Last, we find it nothing less than a disgrace that public officials are determined to disregard irrefutable evidence that medical services rendered by Columbia doctors at Harlem Hospital were indeed provided, and to deny that repeated requests to fill vacant positions in our Division of Cardiology were made, yet went unheeded, year after year, resulting in the large backlog of unread echocardiograms sensationally reported in the press–decisions we believe could only have been made for the purpose of terminating the relationship between the Health and Hospitals Corporation and Columbia University, despite nearly sixty years of honorable service to the community, and vast improvements in the health of its residents.

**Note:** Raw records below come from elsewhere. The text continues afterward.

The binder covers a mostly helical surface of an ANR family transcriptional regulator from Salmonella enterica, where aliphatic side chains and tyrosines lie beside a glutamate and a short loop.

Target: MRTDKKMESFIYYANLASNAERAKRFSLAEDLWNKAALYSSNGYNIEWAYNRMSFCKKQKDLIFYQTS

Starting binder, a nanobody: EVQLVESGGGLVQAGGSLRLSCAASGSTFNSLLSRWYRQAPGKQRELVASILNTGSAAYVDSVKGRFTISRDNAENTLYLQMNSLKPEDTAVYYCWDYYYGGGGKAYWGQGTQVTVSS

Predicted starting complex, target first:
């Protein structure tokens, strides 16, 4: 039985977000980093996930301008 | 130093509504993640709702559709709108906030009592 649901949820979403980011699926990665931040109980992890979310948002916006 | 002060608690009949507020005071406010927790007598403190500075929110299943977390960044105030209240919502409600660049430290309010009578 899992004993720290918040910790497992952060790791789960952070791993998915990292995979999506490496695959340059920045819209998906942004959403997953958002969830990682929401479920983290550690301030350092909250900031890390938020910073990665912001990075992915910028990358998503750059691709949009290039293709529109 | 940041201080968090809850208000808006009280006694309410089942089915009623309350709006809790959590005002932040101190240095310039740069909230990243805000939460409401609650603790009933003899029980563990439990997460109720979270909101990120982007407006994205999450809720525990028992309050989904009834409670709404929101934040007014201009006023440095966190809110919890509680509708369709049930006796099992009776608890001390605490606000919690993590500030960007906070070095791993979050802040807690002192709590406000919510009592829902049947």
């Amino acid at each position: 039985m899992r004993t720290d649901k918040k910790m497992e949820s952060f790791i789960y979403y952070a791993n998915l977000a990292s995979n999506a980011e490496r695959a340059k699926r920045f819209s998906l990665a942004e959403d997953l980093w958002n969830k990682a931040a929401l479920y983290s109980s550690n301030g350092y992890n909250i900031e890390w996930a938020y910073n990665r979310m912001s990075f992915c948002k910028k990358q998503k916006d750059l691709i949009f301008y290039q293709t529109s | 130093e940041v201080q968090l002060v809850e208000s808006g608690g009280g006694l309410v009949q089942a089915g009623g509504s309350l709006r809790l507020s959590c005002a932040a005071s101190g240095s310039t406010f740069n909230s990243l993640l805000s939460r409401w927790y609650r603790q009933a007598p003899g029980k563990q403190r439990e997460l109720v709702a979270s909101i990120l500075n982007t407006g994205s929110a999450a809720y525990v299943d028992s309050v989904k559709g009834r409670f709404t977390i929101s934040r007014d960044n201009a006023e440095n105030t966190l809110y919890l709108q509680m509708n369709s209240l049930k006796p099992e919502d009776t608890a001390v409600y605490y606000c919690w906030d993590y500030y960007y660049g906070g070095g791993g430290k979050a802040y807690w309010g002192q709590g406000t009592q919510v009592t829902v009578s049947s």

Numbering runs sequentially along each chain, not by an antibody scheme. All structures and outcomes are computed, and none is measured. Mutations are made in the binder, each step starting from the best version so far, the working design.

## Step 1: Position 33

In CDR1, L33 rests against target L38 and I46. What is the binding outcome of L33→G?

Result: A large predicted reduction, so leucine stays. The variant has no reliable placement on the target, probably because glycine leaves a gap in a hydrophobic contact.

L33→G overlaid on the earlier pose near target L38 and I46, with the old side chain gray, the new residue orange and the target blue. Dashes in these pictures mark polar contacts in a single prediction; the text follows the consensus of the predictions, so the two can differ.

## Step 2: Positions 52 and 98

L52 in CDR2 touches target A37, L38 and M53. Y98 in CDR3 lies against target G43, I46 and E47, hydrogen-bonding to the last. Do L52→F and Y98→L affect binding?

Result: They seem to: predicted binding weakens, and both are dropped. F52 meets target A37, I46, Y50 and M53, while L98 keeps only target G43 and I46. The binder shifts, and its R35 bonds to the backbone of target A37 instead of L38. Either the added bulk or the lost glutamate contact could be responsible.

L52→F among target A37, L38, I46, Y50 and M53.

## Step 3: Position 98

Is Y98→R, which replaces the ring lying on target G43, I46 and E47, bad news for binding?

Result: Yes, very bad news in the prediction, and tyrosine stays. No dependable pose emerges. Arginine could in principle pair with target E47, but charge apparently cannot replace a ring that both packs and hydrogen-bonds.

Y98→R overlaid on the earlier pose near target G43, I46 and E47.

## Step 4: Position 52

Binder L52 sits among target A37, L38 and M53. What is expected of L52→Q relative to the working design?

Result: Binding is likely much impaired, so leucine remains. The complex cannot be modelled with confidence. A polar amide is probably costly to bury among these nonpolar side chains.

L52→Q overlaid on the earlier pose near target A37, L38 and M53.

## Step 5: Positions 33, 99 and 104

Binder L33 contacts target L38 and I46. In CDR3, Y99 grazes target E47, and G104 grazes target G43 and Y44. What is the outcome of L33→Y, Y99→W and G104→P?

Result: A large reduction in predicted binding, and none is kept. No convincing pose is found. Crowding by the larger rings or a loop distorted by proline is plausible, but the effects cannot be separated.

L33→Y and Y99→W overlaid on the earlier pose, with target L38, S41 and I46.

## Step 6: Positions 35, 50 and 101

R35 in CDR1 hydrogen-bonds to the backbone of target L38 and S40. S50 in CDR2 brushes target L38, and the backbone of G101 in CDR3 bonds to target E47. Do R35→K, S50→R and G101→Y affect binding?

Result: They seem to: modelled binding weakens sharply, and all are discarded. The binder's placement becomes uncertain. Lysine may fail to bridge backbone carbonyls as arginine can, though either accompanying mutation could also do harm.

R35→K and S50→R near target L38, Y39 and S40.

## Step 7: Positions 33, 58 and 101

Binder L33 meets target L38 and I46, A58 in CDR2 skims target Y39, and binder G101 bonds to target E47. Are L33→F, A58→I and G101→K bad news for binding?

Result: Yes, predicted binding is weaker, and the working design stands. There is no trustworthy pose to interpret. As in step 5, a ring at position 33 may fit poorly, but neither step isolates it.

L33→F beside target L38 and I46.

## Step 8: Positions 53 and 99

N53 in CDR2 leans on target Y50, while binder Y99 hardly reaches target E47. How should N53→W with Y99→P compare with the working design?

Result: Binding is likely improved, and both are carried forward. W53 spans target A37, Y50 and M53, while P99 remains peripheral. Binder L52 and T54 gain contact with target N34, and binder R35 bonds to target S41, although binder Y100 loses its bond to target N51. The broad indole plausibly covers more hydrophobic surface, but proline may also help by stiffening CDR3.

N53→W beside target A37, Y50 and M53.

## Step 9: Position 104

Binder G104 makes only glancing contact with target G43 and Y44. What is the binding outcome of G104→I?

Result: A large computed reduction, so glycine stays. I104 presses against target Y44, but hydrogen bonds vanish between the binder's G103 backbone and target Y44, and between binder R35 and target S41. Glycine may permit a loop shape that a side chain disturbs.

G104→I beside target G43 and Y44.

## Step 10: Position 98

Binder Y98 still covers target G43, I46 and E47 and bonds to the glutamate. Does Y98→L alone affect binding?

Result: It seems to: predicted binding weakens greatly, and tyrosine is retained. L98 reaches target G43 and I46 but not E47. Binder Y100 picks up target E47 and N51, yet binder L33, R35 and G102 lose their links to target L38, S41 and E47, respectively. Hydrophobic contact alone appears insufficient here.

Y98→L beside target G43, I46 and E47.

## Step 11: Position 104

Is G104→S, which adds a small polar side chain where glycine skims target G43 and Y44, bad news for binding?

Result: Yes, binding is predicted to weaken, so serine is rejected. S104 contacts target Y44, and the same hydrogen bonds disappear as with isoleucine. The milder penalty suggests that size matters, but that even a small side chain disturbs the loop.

In Columbia’s place, we are told, a nonacademic affiliate will be retained to provide patient care at less cost. But for how long? The leadership of the Health and Hospitals Corporation cannot really believe that a physician group representing as many as 2,000 physicians across seven of its eleven acute care hospitals will.

not be in a much stronger position than its current affiliates when it enters into collective bargaining. It also cannot truly think that a small physician group with an untested track record can take on such added responsibility within as short a time as a year, as is currently planned. Surely, it cannot justify retaining two other academic institutions–the New York University and Mount Sinai Schools of Medicine–to provide medical services at Bellevue, Woodhull, Elmhurst, and Queens Hospital Centers, when its stated reason for terminating its Columbia affiliation is that academic affiliations are too costly.

If the Health and Hospitals Corporation were seriously interested in developing viable accountable care organizations in its facilities, logic dictates that it would turn to recognized experts in medicine, nursing, public health, law, and business to help it achieve this goal. Few institutions in New York City can provide such a depth and breadth of expertise across so many disciplines–Columbia University is one of them. We must therefore ask: what sense does it make for the Health and Hospitals Corporation to entrust the future of its medical operations to a small, inexperienced physician group, rather than an institution with the resources, and multiple levels of expertise, to find the best way forward–particularly when that institution has been part of the very fabric of the City it serves for over two hundred fifty years?

It makes no sense at all. Thus we ask, in the name of the people of Harlem–those who will surely suffer most from the irrational decision to end the relationship between the Health and Hospitals Corporation and Columbia University–that you reverse this unwise decision before it is too late. Do not take us back to the past. We have already been there. It has taken very many years of hard work by the Health and Hospitals Corporation and its medical school partners to engineer the remarkable success that recently has been realized. Do not destroy the very engines of that success–the partnerships that make it work.